The Preparatory Commission was successful in resolving a number of tasks within its mandate, the results of which were reflected in its Final Report. Among its major achievements were solutions to several substantive Verification issues as well as the setting up of the OPCW Laboratory and Equipment Store, the development of a general training scheme for inspectors and the recruitment of inspector trainees, arrangements relating to the new OPCW headquarters building, and the development of draft documents such as the Headquarters Agreement, OPCW Staff and Financial Regulations, OPCW Health and Safety Policy and Regulations, OPCW Confidentiality Policy, and the OPCW Media and Public Affairs Policy. The Preparatory Commission was also responsible for the orderly transfer of its property, functions and recommendations to the OPCW. Despite its considerable efforts, however, the Preparatory Commission was unable to reach agreement on a number of issues deriving from the Paris Resolution. These issues were therefore carried over to the OPCW as 'unresolved issues'. Many of these issues have been resolved since then, but others are still under discussion by the Member States of the OPCW.
Hungary was the 65th country to ratify the Convention, in late 1996, and on 29 April 1997 the Chemical Weapons Convention entered into force with 87 States Parties—becoming binding international law. (An additional 22 countries had ratified the treaty in the 180 days between Hungary’s ratification and entry into force.)
With the entry into force of the Convention, the OPCW immediately began its work to implement the Convention. Both the Convention and its implementing body are intended to adapt not only to shifts in the international environment and the changing needs of States Parties, but also to respond to the rapid pace of scientific and technological developments.

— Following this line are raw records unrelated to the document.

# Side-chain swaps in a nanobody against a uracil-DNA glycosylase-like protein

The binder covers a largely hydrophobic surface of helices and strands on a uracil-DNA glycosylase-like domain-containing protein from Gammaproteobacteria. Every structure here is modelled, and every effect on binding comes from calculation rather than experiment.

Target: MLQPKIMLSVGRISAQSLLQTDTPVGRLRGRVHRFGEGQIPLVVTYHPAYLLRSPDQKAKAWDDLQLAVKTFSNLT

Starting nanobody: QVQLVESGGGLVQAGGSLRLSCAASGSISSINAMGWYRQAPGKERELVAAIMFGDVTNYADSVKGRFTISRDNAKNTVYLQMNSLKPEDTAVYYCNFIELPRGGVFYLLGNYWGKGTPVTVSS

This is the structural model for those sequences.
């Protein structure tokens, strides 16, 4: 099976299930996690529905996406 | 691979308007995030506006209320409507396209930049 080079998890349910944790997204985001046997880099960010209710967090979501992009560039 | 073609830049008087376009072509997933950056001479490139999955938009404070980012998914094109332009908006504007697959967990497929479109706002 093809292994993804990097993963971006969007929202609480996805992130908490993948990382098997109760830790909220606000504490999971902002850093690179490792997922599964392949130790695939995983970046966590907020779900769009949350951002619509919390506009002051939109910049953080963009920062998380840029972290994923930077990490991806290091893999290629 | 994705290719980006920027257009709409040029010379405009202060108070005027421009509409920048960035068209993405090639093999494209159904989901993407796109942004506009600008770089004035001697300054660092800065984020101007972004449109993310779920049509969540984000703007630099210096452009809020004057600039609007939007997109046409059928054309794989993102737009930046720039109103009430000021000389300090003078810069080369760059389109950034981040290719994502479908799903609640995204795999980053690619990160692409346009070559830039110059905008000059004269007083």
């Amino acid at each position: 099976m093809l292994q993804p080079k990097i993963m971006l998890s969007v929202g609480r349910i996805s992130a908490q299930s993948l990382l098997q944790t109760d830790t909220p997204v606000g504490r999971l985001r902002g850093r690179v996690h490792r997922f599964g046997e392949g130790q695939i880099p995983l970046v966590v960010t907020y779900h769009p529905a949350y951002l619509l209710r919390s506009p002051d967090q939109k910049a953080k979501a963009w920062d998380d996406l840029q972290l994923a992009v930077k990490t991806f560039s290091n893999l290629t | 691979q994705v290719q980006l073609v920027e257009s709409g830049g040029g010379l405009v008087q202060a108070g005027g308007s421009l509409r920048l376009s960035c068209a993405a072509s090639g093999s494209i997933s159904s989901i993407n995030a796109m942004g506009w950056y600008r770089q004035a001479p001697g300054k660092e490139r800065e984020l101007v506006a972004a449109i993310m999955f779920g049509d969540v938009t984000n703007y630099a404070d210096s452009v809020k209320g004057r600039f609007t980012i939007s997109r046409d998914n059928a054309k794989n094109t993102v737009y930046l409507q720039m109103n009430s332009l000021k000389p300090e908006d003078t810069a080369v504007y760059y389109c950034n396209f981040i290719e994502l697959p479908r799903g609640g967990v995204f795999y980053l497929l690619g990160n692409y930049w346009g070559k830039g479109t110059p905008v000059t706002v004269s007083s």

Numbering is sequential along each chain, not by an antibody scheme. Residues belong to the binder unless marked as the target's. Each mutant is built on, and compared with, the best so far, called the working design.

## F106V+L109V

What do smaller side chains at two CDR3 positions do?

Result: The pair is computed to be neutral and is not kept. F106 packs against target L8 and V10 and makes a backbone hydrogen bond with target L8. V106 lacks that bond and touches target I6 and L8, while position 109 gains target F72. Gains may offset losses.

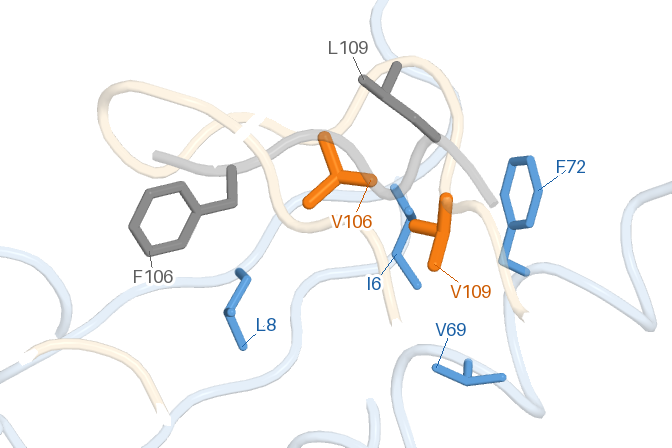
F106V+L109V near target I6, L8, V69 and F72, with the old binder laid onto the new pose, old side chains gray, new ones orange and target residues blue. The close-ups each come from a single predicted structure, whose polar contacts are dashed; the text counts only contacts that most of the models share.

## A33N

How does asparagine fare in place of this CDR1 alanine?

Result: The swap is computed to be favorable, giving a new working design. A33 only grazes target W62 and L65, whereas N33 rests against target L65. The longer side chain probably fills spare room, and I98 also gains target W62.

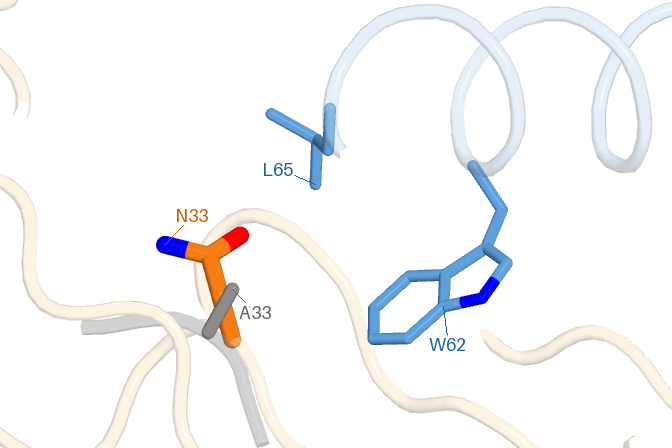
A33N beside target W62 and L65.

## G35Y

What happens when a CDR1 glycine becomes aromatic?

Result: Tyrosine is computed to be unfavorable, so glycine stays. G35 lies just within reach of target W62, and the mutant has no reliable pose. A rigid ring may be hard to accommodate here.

Every five years, the Convention foresees that the States Parties should undertake a review of the implementation process. These review conferences serve as fora for the assessment and evaluation of the CWC’s implementation, and the identification of areas where change is needed. A particular focus is given to the verification regime and the changing context within which it is implemented as well as scientific and technological advances in chemistry, engineering and biotechnology. The first review conference was held from 28 April to 9 May 2003. The second review conference was held from 7 to 18 April 2008.